**Your objective:** Taking the entries below, transcribe only the lines starting with the one with "A37M near target" and going on through the one with "E32L, with the", exactly as written, without the pictures.

── Records provided

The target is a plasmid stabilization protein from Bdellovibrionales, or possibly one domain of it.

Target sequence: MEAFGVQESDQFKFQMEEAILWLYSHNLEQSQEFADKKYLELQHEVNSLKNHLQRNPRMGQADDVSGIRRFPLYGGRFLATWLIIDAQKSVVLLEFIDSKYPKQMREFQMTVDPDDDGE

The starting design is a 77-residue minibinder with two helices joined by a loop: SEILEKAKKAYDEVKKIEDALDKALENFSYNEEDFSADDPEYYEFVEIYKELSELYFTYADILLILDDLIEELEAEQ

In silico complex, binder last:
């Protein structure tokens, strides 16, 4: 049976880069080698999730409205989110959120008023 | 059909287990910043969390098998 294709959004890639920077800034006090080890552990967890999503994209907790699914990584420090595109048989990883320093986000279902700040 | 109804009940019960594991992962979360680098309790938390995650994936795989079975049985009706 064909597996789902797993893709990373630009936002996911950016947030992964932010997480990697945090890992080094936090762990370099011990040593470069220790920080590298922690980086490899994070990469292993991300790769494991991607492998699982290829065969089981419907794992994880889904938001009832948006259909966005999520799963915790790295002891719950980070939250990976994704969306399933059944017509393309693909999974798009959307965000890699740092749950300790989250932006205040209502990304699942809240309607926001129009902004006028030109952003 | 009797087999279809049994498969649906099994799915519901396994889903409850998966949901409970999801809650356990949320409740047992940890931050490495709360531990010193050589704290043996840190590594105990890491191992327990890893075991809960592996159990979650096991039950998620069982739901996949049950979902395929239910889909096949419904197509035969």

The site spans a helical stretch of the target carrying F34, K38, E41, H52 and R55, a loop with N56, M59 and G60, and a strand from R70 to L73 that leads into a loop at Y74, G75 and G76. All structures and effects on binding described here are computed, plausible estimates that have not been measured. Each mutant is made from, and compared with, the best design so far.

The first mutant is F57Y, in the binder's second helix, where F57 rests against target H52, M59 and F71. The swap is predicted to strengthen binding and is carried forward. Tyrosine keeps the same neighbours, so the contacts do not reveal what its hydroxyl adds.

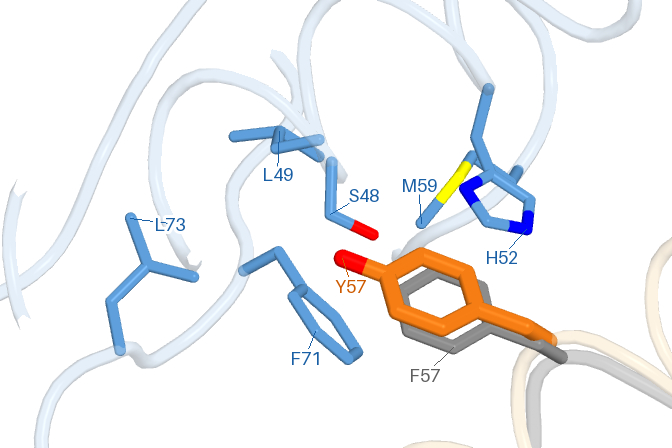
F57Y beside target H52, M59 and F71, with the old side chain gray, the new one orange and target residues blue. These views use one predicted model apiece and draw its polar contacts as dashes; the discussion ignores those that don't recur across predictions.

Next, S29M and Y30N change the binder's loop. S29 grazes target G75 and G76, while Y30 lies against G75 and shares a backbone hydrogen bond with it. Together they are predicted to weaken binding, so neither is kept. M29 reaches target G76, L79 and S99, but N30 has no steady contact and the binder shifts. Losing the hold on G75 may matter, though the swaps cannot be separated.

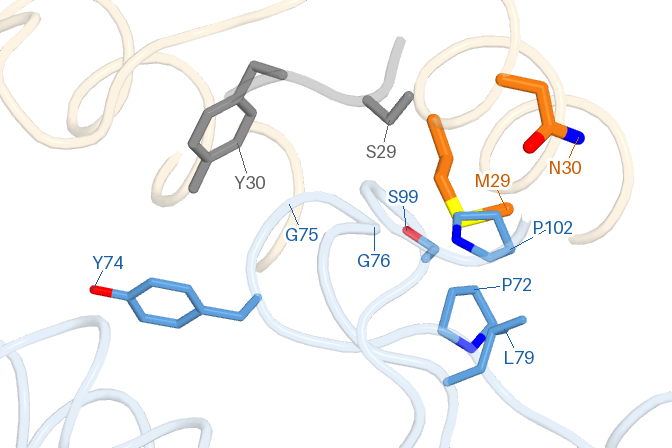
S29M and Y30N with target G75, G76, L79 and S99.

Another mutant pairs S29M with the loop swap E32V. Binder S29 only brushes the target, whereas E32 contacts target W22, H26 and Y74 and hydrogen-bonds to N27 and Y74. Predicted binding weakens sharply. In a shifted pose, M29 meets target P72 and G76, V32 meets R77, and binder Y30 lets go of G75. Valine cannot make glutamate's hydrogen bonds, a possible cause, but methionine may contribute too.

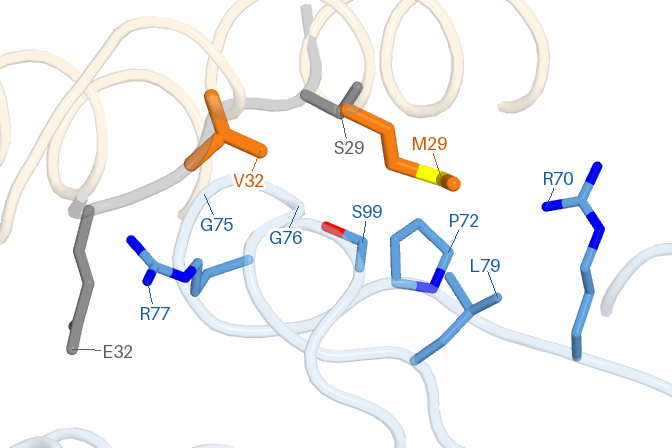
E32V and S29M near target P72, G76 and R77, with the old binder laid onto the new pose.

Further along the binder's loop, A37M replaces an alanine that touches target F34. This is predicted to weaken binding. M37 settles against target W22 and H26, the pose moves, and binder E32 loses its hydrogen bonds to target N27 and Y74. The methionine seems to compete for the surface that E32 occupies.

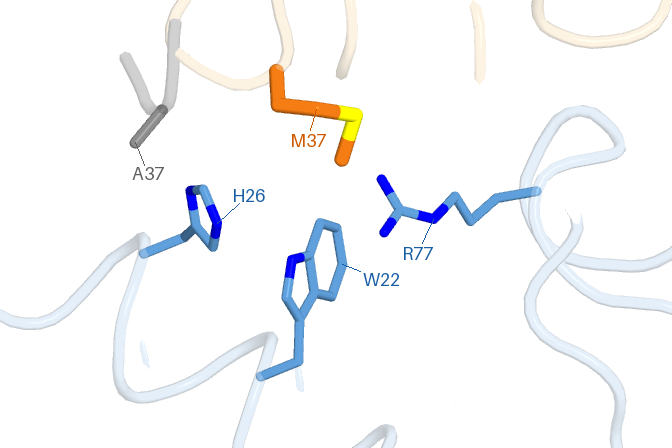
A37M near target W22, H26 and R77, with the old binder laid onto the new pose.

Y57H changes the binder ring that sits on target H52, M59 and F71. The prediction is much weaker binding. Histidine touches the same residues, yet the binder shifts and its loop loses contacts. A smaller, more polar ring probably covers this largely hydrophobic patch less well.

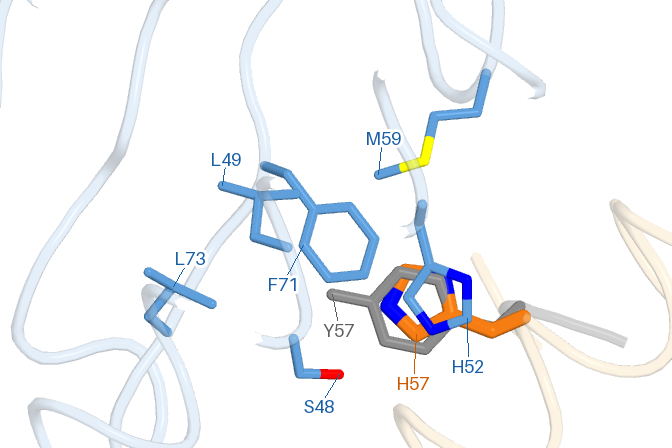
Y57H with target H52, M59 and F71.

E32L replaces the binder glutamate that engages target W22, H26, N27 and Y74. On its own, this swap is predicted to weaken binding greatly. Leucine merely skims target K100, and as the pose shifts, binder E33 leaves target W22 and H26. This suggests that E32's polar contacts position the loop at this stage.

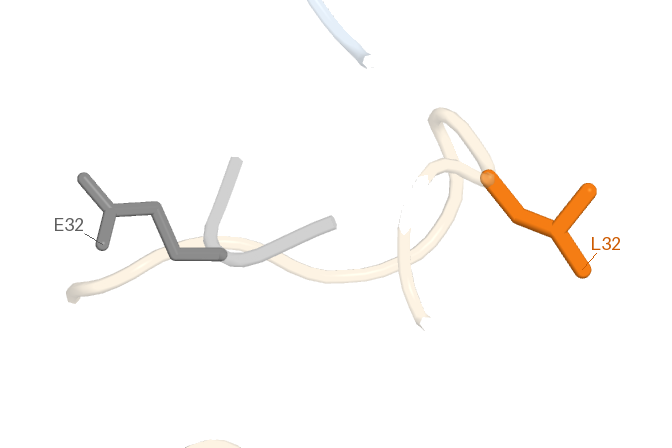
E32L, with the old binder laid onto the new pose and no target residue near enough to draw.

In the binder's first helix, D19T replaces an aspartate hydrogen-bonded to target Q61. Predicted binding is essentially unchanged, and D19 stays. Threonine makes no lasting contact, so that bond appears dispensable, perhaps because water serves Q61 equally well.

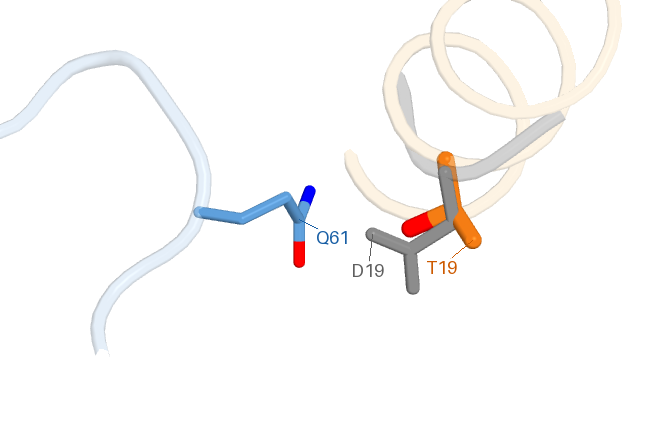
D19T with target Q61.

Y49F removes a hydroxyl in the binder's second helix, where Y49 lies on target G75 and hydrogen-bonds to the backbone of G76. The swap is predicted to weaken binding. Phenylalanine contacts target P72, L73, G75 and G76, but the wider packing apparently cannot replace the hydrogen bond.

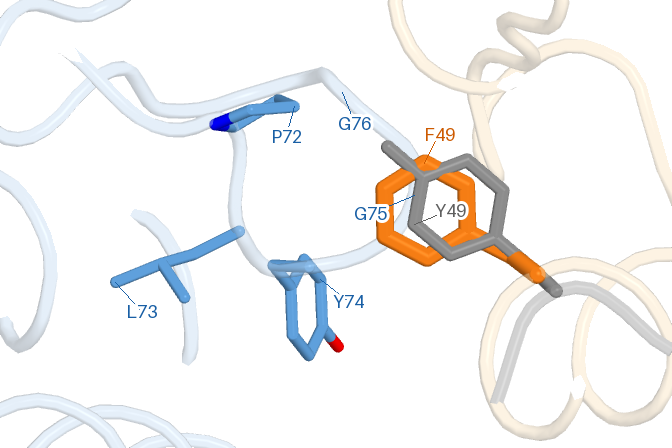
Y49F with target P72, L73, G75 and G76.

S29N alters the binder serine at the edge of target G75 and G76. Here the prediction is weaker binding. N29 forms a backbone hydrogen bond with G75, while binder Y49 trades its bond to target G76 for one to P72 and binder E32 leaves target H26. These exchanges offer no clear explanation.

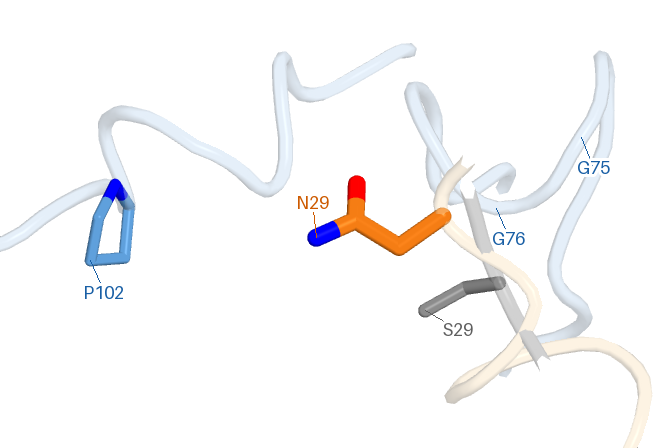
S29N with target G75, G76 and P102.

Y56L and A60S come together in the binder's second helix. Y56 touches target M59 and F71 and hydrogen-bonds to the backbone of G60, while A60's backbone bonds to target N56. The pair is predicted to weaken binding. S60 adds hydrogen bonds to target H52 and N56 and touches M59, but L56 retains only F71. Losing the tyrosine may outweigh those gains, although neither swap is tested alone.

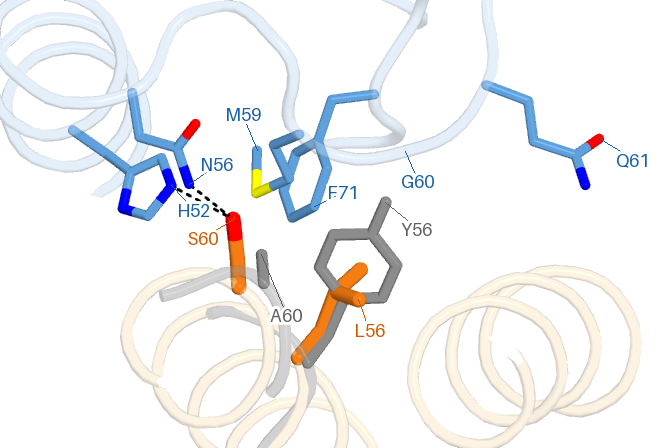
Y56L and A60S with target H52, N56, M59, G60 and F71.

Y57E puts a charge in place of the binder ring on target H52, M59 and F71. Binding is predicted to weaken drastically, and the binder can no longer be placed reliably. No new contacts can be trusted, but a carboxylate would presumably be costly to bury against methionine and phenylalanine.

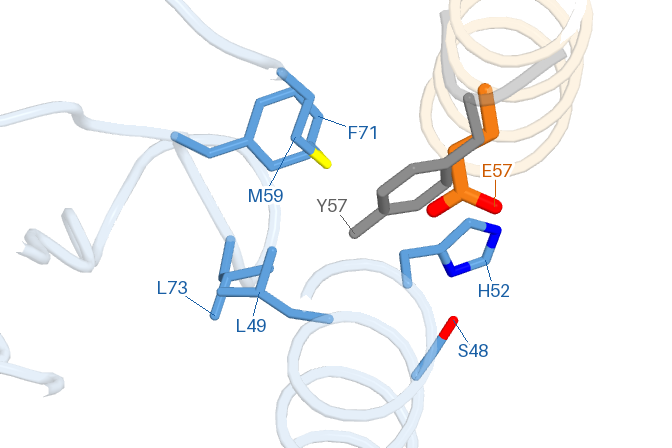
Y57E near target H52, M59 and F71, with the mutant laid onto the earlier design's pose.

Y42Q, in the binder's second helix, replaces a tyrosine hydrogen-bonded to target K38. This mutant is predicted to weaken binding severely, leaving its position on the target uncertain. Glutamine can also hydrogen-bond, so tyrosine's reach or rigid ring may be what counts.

────

**Task result:**
A37M near target W22, H26 and R77, with the old binder laid onto the new pose.

Y57H changes the binder ring that sits on target H52, M59 and F71. The prediction is much weaker binding. Histidine touches the same residues, yet the binder shifts and its loop loses contacts. A smaller, more polar ring probably covers this largely hydrophobic patch less well.

Y57H with target H52, M59 and F71.

E32L replaces the binder glutamate that engages target W22, H26, N27 and Y74. On its own, this swap is predicted to weaken binding greatly. Leucine merely skims target K100, and as the pose shifts, binder E33 leaves target W22 and H26. This suggests that E32's polar contacts position the loop at this stage.

E32L, with the old binder laid onto the new pose and no target residue near enough to draw.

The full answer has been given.